26 Feb 2008 - Pekanbaru,
Sumatra: Turning just one Sumatran province's
forests and peat swamps into pulpwood and
palm oil plantations is generating
more annual greenhouse gas emissions than
the Netherlands and rapidly driving the
province's elephants into extinction, a
new study by WWF and partners has found.
The study found that
in central Sumatra's Riau Province 4.2 million
hectares of tropical forests and peat swamp
have been cleared in the last 25 years.
Forest loss and degradation and peat decomposition
and fires are behind average annual carbon
emissions equivalent to 122 percent of the
Netherlands total annual emissions, 58 percent
of Australia's annual emissions, 39 per
cent of annual UK emissions and 26 per cent
of annual German emissions.
Riau was chosen for
the study because it is home to vast peatlands
estimated to hold Southeast Asia’s largest
store of carbon, and contains some of the
most critical habitat for Sumatran elephants
and tigers. It also has Indonesia's highest
deforestation rate, substantially driven
by the operations of global paper giants
Asia Pulp & Paper (APP) and Asia Pacific
Resources International Holdings Limited
(APRIL).
The report by WWF, Remote
Sensing Solution GmbH and Hokkaido University
breaks new ground by analyzing for the first
time the connection between deforestation
and forest degradation, global climate change,
and population declines of tigers and elephants.
The province has lost
65 per cent of its forests over the last
25 years and in recent years has suffered
Indonesia's fastest deforestation rates.
In the same period there was an 84 per cent
decline in elephant populations, down to
only 210 individuals, while tiger populations
are estimated to have declined by 70 per
cent to perhaps just 192 individuals.
“We found that Sumatra's
elephants and tigers are disappearing even
faster than their forests are in Riau,”
said WWF International's Species Programme
Director, Dr Susan Lieberman. “This is happening
because as wildlife search for new habitat
and food sources, they increasingly come
into conflict with people and are killed.
“The fragmentation and
opening up of new forest areas also increases
both the access and the opportunities for
poaching. Therefore, a concerted effort
to save these forests will contribute significantly
to slowing the rate of.
global climate change,
and will give tigers, elephants, and local
communities a real chance for a future in
Sumatra.”
Led by global paper
giants APP and APRIL, the pulp & paper
and palm oil industries are driving Riau's
Sumatran tigers and elephants to local extinction
in just a few years by destroying their
habitat, the study found.
At last December's Bali
Climate Change Conference, the Indonesian
minister of Forestry pledged to provide
incentives to stop unsustainable forestry
practices and protect Indonesia's forests.
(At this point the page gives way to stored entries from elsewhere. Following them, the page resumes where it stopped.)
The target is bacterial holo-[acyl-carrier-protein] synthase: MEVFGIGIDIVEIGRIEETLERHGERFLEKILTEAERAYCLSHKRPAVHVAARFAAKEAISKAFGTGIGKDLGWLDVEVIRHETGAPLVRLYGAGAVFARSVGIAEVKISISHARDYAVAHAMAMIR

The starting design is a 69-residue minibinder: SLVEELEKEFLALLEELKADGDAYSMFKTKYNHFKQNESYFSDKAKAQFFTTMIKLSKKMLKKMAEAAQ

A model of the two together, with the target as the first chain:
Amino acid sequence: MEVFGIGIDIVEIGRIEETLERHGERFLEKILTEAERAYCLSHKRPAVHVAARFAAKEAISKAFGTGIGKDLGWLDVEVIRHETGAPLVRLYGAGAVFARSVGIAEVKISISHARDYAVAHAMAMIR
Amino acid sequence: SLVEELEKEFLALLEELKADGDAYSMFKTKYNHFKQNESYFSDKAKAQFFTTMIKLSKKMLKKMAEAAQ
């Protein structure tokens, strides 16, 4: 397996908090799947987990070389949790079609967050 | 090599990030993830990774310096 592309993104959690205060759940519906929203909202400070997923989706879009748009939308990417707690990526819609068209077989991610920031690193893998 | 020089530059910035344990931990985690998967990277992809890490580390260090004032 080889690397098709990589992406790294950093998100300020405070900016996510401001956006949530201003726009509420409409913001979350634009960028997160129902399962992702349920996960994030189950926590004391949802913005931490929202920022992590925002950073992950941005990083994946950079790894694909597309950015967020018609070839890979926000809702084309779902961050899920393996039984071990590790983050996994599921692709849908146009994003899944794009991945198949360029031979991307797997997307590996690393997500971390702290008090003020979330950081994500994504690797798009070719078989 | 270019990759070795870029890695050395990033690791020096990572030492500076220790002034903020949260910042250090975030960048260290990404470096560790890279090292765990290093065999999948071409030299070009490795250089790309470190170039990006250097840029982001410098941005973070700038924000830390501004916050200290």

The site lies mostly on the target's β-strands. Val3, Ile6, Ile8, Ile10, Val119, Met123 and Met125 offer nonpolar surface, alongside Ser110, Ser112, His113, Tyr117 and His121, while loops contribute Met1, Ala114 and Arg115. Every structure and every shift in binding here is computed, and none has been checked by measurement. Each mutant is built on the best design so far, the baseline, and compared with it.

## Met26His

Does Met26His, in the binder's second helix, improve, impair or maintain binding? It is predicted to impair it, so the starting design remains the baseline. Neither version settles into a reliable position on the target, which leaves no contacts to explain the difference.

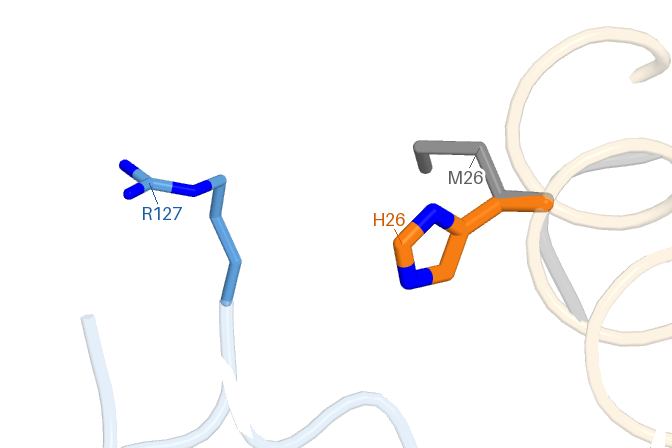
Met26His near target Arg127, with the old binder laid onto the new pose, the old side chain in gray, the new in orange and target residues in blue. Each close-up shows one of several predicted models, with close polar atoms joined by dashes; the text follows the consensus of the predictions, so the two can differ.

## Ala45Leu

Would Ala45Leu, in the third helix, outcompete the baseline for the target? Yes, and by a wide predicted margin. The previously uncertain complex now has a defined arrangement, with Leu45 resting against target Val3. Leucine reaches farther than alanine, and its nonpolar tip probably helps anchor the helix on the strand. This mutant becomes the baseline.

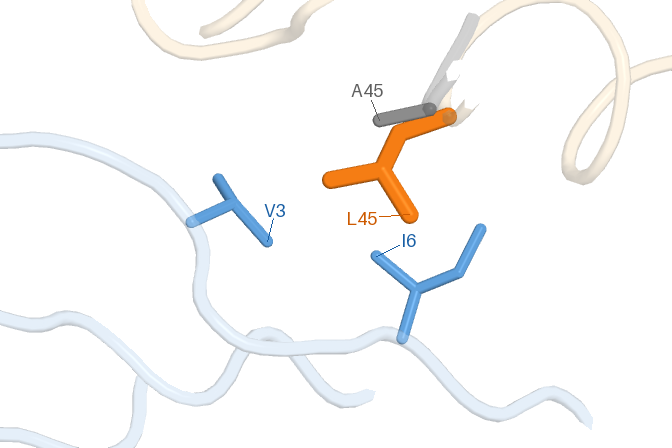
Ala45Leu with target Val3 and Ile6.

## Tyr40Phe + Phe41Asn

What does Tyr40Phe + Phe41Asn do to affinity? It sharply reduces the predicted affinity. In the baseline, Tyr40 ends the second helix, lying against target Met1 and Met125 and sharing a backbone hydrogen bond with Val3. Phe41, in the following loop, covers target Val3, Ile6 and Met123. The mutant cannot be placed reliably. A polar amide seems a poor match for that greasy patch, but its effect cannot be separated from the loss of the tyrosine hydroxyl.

The governor of Riau province has also made
a public commitment to protect the province's
remaining forest.
“If the commitments
by the Indonesian government are implemented,
it will not only save its endangered species
but actually slow the rate of global climate
change through the carbon savings,” said
Ian Kosasih, director of WWF-Indonesia's
forest programme.
Carbon emissions are
likely to increase, the study predicted,
as most future forest clearance will be
conducted in areas with deep peat.
“If government and local
industry were to create positive incentives
for projects to reduce emissions by saving
forests in Riau Province, it would both
protect the province’s massive carbon stores
and also contribute to the economies of
local communities that are dependent on
these forests,” said Kosasih.
As part of its efforts
to save Sumatra’s remaining natural forests,
WWF is working urgently with the Indonesian
government and the pulp and palm oil industries
to identify and protect the forests that
are home to elephants, tigers, orang-utans
and rhinos. Sumatra is the only place on
Earth where all four species co-exist.